Quoting twice, I just worked out how to do it when you mentioned it and there's an extra one for luck. You just type in the HTML tags manually with the second one containing the terminator.


Quote: However I have never worked out how to quote 2 people on a forum!


Quote: I read somewhere that thiopentone sodium is the first element of the US lethal cocktail


Quote: No it is not right, they should do 7 years then hanged.

Evertonian
11 Jul 2013 - 12:29 PM


Quote: Watch the documentary, then comment. When the Sadam regime were being hung, many lost their heads as the drop was wrong. Also, a short drop execution, effectively slow strangulation, isn't quick.
But this isn't the original point of the topic.

That wasn't the humane way that Albert Pierrepoint and others did it, that was Iraqis.

Albert Pierrepoint and his assistants also performed the rights at Nuremburg, but because of US and Russian intervention, they were not quite as fast, but in British jails 8 seconds was the norm. No heads were ever lost, a calculated drop was worked out in accordance with the weight of the person and how strong his neck was. Albert Pierrepoint would observe through a spy hole, the night before (Hangmen slept in the prison the night before) and do the necessary calculations. The position of the knot on the rope was also important and when the drop occurred, the condemned man's neck fractured causing instant death.
If you have an interest I urge you to read his and his assistants books on the subject.

thewilliam
11 Jul 2013 - 1:02 PM


Quote: Watch the documentary, then comment. When the Sadam regime were being hung, many lost their heads as the drop was wrong. Also, a short drop execution, effectively slow strangulation, isn't quick.
But this isn't the original point of the topic.

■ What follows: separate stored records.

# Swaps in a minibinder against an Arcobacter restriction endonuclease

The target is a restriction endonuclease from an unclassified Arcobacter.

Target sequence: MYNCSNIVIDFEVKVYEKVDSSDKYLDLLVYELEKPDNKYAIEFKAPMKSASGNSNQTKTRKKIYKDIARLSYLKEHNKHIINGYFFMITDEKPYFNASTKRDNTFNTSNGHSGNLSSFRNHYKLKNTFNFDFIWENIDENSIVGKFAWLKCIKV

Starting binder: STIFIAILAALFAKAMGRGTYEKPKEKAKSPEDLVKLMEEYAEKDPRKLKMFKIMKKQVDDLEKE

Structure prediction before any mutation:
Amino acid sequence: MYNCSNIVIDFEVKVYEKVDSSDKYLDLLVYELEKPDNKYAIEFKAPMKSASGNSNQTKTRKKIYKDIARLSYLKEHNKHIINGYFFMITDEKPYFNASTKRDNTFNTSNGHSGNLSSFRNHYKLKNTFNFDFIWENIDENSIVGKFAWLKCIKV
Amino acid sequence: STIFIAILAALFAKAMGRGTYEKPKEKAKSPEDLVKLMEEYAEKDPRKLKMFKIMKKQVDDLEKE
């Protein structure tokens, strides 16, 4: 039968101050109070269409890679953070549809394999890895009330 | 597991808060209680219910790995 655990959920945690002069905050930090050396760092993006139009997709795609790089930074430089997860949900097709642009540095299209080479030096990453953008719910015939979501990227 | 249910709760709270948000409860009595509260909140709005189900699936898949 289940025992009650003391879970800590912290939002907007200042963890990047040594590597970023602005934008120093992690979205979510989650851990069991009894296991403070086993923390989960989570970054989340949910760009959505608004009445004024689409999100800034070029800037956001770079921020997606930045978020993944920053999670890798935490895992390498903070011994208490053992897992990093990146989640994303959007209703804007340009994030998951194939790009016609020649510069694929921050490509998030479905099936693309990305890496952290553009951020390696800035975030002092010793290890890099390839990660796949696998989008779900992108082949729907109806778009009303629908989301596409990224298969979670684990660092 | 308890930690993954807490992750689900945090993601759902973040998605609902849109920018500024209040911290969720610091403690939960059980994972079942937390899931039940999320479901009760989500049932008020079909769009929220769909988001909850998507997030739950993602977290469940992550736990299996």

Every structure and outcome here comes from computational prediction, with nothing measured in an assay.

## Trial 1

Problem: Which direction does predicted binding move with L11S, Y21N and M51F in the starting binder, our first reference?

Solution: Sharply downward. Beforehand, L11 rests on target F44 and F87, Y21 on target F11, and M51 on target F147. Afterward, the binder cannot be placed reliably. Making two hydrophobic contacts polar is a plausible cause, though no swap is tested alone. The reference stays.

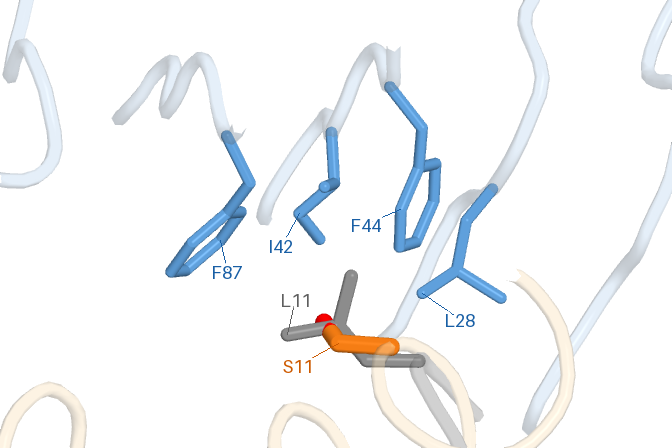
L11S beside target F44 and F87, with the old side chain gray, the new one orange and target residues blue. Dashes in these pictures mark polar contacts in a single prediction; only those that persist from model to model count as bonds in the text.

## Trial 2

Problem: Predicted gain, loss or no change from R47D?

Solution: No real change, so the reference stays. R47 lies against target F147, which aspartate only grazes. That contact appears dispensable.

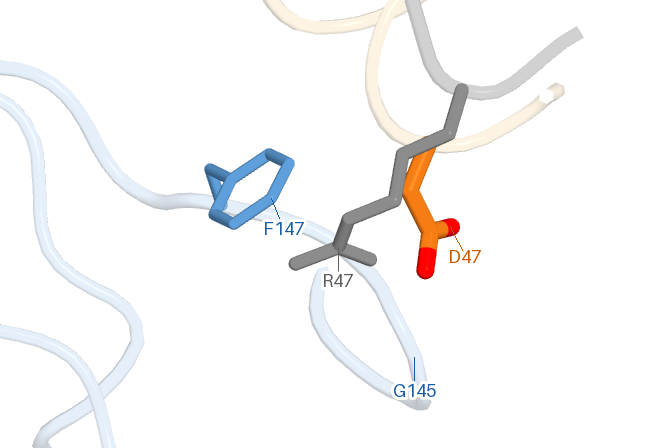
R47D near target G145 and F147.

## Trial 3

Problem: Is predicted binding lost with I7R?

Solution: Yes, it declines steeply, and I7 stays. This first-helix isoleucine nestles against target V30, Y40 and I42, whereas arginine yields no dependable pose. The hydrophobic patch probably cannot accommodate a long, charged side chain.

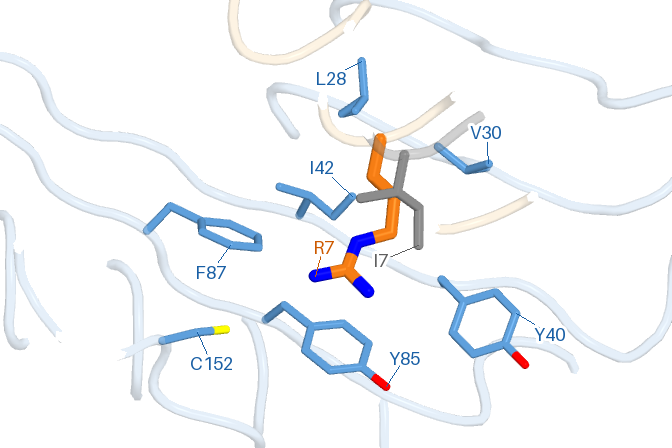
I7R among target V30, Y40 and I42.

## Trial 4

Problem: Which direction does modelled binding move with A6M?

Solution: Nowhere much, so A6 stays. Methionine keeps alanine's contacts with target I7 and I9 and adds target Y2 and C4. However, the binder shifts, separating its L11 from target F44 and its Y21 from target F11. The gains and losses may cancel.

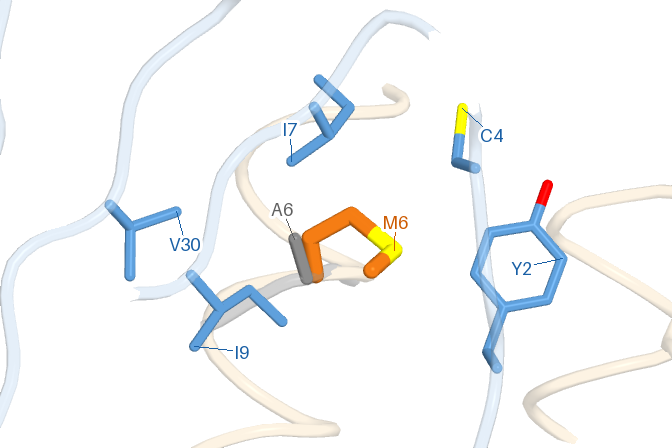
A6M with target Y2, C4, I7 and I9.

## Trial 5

That wasn't the humane way that Albert Pierrepoint and others did it, that was Iraqis.

Albert Pierrepoint and his assistants also performed the rights at Nuremburg, but because of US and Russian intervention, they were not quite as fast, but in British jails 8 seconds was the norm. No heads were ever lost, a calculated drop was worked out in accordance with the weight of the person and how strong his neck was. Albert Pierrepoint would observe through a spy hole, the night before (Hangmen slept in the prison the night before) and do the necessary calculations. The position of the knot on the rope was also important and when the drop occurred, the condemned man's neck fractured causing instant death.
If you have an interest I urge you to read his and his assistants books on the subject.

When I think about the death that various departed friends and family had suffered, the UK hanging was incredibly merciful!

gcarth
gcarth e2 Member 102293 forum postsgcarth vcard United Kingdom1 Constructive Critique Points
11 Jul 2013 - 1:24 PM

Yes, it's a very tricky and emotive issue isn't it?
Whatever the pros and cons, I reckon any murderer who murders again, or tries to murder again after being given parole, should never ever be released again.
That said, I suppose we have to consider the likely increase in threats to the prison staff who have to deal with these increasingly frustrated and dangerous inmates.
One part of me tells me to keep these killers locked up for ever - another part of me says: they're literally a waste of space, they're a waste to the taxpayer, they're totally or almost totally evil and they will never be rehabilitated - so execute them.
These are my honest gut reactions and so that doesn't mean to say that I'm right.Sad I am on balance, against the death penalty because as has been said earlier, there's always the high risk of executing an innocent person - even with DNA evidence - which can be contaminated or used to "fit someone up".